= Queen Fine Foods =

Australian food manufacturer

Queen Fine Foods is Australia's leading producer of pure vanilla extracts, food colourings, and baking aids. Queen Vanilla was named after and endorsed by Queen Victoria. Queen is the top-selling brand of fine foods in Australian supermarkets, and is Queensland's longest-selling food brand.

==History==
In 1897 Brisbane pharmacist Edward Taylor created a range of extracts, including vanilla. He and partner Mr. Colledge formed the Queen brand, and began to win awards for their flavourings.

By the 1920s, the Queen Vanilla range was sold in hand made glass bottles.

The company was purchased by the Himstedt family in 1978.

Queen's manufacturing facility was established in Alderley, Brisbane during the 1980s.
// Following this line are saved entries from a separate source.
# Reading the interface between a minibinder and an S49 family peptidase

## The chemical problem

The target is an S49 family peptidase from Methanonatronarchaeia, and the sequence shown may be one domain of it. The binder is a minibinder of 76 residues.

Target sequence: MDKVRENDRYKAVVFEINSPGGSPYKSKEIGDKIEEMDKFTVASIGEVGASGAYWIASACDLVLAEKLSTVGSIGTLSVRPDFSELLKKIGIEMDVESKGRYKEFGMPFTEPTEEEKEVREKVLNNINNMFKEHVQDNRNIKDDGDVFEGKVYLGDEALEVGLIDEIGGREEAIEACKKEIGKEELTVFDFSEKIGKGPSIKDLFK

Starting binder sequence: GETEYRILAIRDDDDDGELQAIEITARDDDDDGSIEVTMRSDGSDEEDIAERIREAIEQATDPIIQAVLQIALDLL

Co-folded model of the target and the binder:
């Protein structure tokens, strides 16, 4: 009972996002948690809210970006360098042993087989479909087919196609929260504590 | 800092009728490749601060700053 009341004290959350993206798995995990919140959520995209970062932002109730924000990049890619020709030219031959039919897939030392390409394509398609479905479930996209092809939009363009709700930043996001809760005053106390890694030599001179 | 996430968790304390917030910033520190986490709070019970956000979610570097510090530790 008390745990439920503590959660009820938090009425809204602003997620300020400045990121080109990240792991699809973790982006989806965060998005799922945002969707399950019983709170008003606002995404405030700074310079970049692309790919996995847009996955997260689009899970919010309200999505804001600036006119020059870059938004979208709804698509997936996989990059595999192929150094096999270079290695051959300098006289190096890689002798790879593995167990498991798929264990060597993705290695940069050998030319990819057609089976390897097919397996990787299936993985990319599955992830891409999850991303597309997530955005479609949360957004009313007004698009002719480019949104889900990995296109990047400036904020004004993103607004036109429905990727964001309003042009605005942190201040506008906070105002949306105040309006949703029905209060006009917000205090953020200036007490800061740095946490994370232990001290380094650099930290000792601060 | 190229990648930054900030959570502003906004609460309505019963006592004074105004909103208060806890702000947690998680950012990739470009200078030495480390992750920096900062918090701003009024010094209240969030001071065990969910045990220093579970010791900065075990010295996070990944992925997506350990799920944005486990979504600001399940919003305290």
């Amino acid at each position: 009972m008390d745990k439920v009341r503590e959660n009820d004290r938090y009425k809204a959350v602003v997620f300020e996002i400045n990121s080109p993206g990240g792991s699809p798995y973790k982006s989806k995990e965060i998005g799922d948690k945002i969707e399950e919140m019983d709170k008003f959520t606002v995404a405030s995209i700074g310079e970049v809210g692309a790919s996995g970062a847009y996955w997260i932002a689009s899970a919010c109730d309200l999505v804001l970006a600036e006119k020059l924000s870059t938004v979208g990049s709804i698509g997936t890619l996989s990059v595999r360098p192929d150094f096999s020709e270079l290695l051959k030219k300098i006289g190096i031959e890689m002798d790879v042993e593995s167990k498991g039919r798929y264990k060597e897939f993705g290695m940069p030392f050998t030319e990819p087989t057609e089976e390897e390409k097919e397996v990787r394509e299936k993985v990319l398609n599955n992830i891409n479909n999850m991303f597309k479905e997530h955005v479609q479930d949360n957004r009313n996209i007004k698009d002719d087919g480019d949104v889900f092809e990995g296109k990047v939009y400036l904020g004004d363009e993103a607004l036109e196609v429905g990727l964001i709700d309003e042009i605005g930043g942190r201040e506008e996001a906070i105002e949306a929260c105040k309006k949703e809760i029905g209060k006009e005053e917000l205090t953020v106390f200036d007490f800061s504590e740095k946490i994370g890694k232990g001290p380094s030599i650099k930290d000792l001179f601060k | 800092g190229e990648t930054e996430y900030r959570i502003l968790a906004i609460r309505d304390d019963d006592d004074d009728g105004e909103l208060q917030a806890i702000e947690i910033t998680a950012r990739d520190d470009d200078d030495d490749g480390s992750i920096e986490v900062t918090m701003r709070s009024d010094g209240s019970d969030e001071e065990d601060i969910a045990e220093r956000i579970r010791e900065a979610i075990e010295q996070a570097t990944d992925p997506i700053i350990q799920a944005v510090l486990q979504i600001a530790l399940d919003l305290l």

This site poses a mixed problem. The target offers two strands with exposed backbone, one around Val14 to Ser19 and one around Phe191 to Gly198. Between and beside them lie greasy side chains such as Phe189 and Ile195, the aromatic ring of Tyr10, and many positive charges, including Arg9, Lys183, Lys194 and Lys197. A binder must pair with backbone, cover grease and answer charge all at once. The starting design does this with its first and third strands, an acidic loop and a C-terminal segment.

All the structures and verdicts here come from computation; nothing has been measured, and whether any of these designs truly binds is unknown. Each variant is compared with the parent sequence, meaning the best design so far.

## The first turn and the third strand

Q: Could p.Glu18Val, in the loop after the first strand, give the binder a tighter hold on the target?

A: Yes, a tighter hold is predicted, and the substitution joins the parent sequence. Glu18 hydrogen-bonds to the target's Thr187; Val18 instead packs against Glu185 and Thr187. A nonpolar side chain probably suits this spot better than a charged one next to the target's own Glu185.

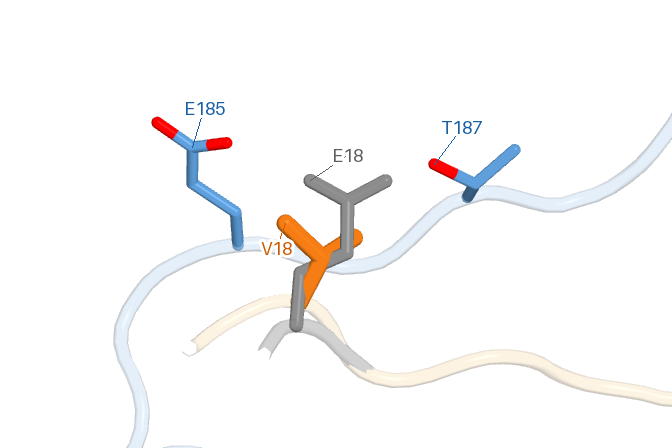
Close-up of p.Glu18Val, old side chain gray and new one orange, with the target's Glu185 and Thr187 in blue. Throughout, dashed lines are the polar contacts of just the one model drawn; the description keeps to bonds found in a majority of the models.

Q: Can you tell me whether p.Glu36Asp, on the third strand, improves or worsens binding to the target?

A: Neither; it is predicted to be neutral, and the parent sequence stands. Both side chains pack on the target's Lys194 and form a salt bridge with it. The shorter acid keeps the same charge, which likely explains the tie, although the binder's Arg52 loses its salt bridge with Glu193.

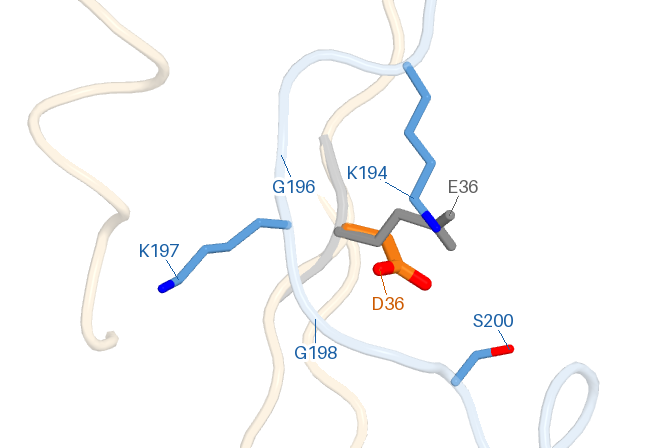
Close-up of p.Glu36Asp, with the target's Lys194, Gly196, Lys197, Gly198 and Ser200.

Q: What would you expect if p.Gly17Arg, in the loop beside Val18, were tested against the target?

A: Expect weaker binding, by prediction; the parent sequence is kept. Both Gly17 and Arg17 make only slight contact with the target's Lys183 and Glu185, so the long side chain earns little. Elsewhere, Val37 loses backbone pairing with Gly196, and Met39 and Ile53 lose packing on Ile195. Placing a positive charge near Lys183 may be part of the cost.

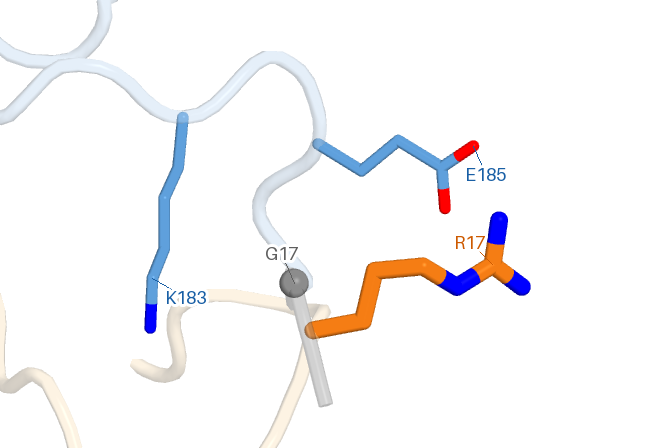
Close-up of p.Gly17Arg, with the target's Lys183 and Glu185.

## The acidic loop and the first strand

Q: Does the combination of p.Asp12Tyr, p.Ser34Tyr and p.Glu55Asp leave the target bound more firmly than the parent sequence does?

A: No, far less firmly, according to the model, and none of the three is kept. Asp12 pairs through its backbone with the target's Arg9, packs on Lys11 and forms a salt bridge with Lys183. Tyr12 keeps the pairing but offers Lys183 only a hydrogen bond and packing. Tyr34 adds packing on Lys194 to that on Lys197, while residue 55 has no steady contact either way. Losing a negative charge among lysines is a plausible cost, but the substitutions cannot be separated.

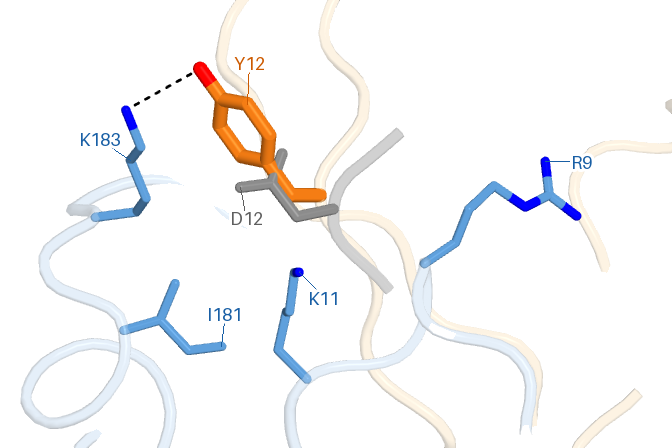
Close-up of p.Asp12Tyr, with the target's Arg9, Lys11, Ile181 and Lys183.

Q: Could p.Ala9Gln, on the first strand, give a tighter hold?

Between 2000 and 2010 the company established strong ties with vanilla farmers, and provided education, training and funding in vanilla producing countries, in particular Papua New Guinea. By 2014, Queen was also providing funding, equipment and education to Vanilla farmers in Vava'u, Tonga and Madagascar.

In 2015 Queen Fine Foods was acquired by German brand Dr. Oetker.

Fred Himstedt is the Managing Director, with his sons Fred, Sam, and Tom holding key positions.

==Awards==
- Most Innovative Food Ingredient 2005

In 2017, Queen Fine Foods was inducted into the Queensland Business Leaders Hall of Fame.